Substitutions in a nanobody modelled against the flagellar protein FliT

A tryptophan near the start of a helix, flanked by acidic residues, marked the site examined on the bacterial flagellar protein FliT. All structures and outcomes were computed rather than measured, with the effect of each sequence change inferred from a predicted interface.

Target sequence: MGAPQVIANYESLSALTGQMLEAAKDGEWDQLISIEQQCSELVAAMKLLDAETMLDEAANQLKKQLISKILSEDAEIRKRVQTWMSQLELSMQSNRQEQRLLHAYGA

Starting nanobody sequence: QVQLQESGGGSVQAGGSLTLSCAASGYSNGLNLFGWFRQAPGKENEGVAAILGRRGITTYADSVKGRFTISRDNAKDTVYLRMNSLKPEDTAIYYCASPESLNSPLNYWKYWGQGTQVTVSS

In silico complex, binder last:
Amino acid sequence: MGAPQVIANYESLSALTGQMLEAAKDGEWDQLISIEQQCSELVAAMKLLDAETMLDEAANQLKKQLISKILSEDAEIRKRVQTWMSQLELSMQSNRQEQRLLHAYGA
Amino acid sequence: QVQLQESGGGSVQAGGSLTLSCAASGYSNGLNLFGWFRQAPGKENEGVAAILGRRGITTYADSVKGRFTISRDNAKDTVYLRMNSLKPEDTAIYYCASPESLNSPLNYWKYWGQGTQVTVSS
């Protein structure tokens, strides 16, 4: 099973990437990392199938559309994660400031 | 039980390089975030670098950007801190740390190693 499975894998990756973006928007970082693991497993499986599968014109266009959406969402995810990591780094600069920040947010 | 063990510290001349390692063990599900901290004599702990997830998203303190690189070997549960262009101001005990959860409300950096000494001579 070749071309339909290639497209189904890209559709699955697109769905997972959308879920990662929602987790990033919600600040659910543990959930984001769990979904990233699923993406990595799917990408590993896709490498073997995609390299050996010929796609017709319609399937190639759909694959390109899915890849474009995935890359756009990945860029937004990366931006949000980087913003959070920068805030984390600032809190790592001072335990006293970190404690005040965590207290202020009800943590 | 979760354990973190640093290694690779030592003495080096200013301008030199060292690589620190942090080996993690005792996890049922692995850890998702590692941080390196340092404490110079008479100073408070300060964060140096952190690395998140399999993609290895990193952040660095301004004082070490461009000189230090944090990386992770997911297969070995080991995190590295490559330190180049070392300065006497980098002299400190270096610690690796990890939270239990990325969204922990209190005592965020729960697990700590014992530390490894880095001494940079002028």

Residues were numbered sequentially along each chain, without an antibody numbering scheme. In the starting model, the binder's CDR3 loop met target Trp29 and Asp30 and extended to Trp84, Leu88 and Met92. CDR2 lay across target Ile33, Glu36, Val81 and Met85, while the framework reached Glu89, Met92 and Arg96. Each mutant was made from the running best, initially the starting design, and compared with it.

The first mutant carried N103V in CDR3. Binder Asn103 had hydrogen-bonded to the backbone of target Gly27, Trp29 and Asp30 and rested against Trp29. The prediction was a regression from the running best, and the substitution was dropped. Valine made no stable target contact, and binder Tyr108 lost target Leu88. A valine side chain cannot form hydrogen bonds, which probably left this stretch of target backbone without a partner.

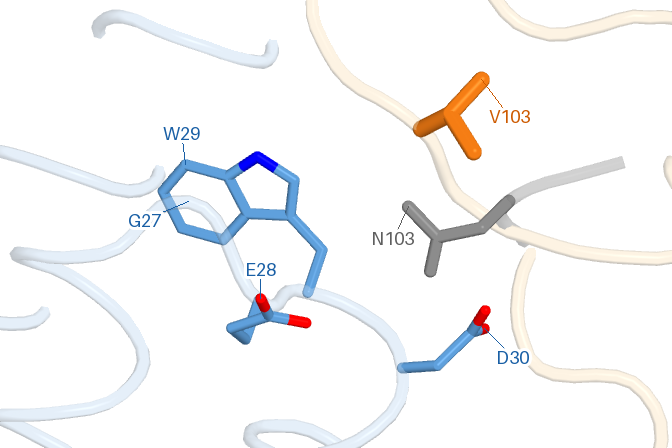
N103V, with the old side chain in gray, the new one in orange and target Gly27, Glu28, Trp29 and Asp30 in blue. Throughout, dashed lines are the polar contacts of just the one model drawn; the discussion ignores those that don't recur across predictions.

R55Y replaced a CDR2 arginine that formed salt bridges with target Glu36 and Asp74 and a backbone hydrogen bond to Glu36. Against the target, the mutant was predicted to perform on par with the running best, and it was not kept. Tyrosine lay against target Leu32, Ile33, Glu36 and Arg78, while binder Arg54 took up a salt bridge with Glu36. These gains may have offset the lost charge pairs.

□ □ □

§ BRIEF:
Whenever the word "running" occurs in a line above, copy that line.

§ RESPONSE:
Residues were numbered sequentially along each chain, without an antibody numbering scheme. In the starting model, the binder's CDR3 loop met target Trp29 and Asp30 and extended to Trp84, Leu88 and Met92. CDR2 lay across target Ile33, Glu36, Val81 and Met85, while the framework reached Glu89, Met92 and Arg96. Each mutant was made from the running best, initially the starting design, and compared with it.
The first mutant carried N103V in CDR3. Binder Asn103 had hydrogen-bonded to the backbone of target Gly27, Trp29 and Asp30 and rested against Trp29. The prediction was a regression from the running best, and the substitution was dropped. Valine made no stable target contact, and binder Tyr108 lost target Leu88. A valine side chain cannot form hydrogen bonds, which probably left this stretch of target backbone without a partner.
R55Y replaced a CDR2 arginine that formed salt bridges with target Glu36 and Asp74 and a backbone hydrogen bond to Glu36. Against the target, the mutant was predicted to perform on par with the running best, and it was not kept. Tyrosine lay against target Leu32, Ile33, Glu36 and Arg78, while binder Arg54 took up a salt bridge with Glu36. These gains may have offset the lost charge pairs.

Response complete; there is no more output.